Two Options Available for Families of Deceased
Throughout 2010, I wrote multiple times about the "current" state of the estate tax, and each time, provisions and popular opinion changed slightly. Attention was initially drawn to the estate tax (at least in Texas) due to the death of Dan Duncan, a wealthy Houstonian whose estate avoided millions of dollars (at least) of tax, but no one was sure if retroactive taxing would take place in 2011.
As it turns out, families of those who died in 2010 have a choice: They can choose to follow either the 2010 or 2011 estate tax rules. They are different, especially when it comes to inherited property. Though oversimplified, here are the basic distinctions between the two:
The 2011 Rules took effect on January 1, 2011 and are made up of the following basic premises: estate tax will be paid only if the taxable estate is more than $5 million, and you will get an advantageous "stepped-up basis" in all inherited property. What is important is that the value of the inherited property is based on the date of death. In other words, if you inherit the property and sell it later on (presumably for a profit), you will pay a capital gains tax based only on the value of the property as of the date of death. It is the sales price less the "stepped-up" basis. With the current state of the economy and real estate, when property is concerned, this is a good option because property has not appreciated much in the last few years.

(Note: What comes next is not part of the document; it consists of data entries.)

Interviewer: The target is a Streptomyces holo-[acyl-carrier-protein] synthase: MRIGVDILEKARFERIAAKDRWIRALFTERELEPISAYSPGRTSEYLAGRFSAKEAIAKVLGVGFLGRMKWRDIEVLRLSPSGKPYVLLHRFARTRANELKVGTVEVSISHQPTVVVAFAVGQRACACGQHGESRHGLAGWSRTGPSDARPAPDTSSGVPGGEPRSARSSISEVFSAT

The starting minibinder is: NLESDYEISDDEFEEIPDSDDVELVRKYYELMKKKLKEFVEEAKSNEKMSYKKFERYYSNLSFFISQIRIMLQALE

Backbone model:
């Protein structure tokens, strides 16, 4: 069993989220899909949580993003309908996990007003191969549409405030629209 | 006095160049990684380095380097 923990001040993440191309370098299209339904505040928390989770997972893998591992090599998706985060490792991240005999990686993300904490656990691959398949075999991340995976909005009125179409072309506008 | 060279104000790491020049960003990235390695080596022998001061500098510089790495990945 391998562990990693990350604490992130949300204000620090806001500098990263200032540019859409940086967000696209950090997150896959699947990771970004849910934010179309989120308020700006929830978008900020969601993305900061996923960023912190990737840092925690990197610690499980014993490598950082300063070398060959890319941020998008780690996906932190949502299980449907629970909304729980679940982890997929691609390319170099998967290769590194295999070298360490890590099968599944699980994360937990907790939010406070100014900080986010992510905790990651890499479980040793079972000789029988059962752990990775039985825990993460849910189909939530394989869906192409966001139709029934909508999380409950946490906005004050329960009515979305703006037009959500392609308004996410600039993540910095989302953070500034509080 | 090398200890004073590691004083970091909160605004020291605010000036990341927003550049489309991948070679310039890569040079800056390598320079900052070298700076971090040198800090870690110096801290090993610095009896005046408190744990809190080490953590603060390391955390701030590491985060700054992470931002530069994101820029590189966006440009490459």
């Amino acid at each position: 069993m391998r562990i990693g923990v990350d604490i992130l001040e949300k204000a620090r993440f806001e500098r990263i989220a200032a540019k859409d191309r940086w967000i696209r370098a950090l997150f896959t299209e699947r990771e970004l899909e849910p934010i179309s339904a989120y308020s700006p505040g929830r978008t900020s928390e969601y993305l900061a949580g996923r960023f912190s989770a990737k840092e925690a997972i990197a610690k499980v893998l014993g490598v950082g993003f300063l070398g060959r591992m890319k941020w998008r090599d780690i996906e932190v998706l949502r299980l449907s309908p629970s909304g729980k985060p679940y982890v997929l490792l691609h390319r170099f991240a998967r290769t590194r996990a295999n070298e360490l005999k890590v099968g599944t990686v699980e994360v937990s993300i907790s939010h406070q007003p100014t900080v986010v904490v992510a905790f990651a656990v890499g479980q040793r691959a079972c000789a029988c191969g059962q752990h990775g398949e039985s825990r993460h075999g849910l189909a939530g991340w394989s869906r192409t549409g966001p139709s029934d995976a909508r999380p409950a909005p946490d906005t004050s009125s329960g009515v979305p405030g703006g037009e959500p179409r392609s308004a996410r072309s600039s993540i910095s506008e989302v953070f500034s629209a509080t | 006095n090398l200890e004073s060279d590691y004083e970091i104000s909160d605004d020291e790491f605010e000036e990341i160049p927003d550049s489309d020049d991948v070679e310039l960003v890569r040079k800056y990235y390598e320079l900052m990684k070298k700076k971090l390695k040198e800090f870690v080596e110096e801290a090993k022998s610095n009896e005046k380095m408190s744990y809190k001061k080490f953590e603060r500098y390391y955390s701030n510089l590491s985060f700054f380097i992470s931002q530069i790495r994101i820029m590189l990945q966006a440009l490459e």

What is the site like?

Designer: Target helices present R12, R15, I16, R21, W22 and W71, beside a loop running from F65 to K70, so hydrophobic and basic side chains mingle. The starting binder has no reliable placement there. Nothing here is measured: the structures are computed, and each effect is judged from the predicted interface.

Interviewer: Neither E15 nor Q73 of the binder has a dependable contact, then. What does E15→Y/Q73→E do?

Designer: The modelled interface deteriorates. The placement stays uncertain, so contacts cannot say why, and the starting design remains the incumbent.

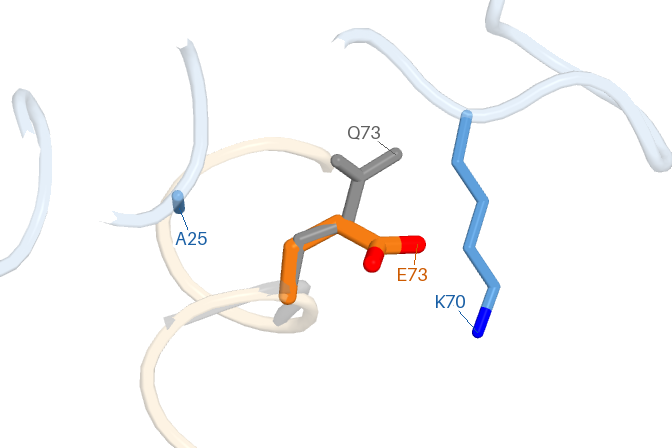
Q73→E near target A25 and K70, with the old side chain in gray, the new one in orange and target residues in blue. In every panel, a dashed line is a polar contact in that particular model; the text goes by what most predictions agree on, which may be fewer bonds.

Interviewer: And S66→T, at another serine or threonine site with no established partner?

If you choose to follow 2010 rules, you will: not pay any estate tax, no matter how large the estate, but be subject to modified "carryover basis" rules. Again, the "carryover basis" rules apply to inherited property. This is a much less forgiving rule for inherited property than the 2011 rules because the amount of capital gains taxes you will owe will likely skyrocket. Simplified, a carryover basis means that the inherited property basis is what it was for the previous owner, plus expenditures related to capital improvements. The amount of capital gains you will owe will be based on the older (and likely lower) amount, meaning more tax will be owed.
Whatever you decide, be sure to discuss the specific implications with your attorney and accountant to ensure that you choose the most advantageous option for you and your family.
Related:
A Final Look at the Estate Tax 2010 (December 2010)
The State of the Estate Tax Follow-Up (June 2010)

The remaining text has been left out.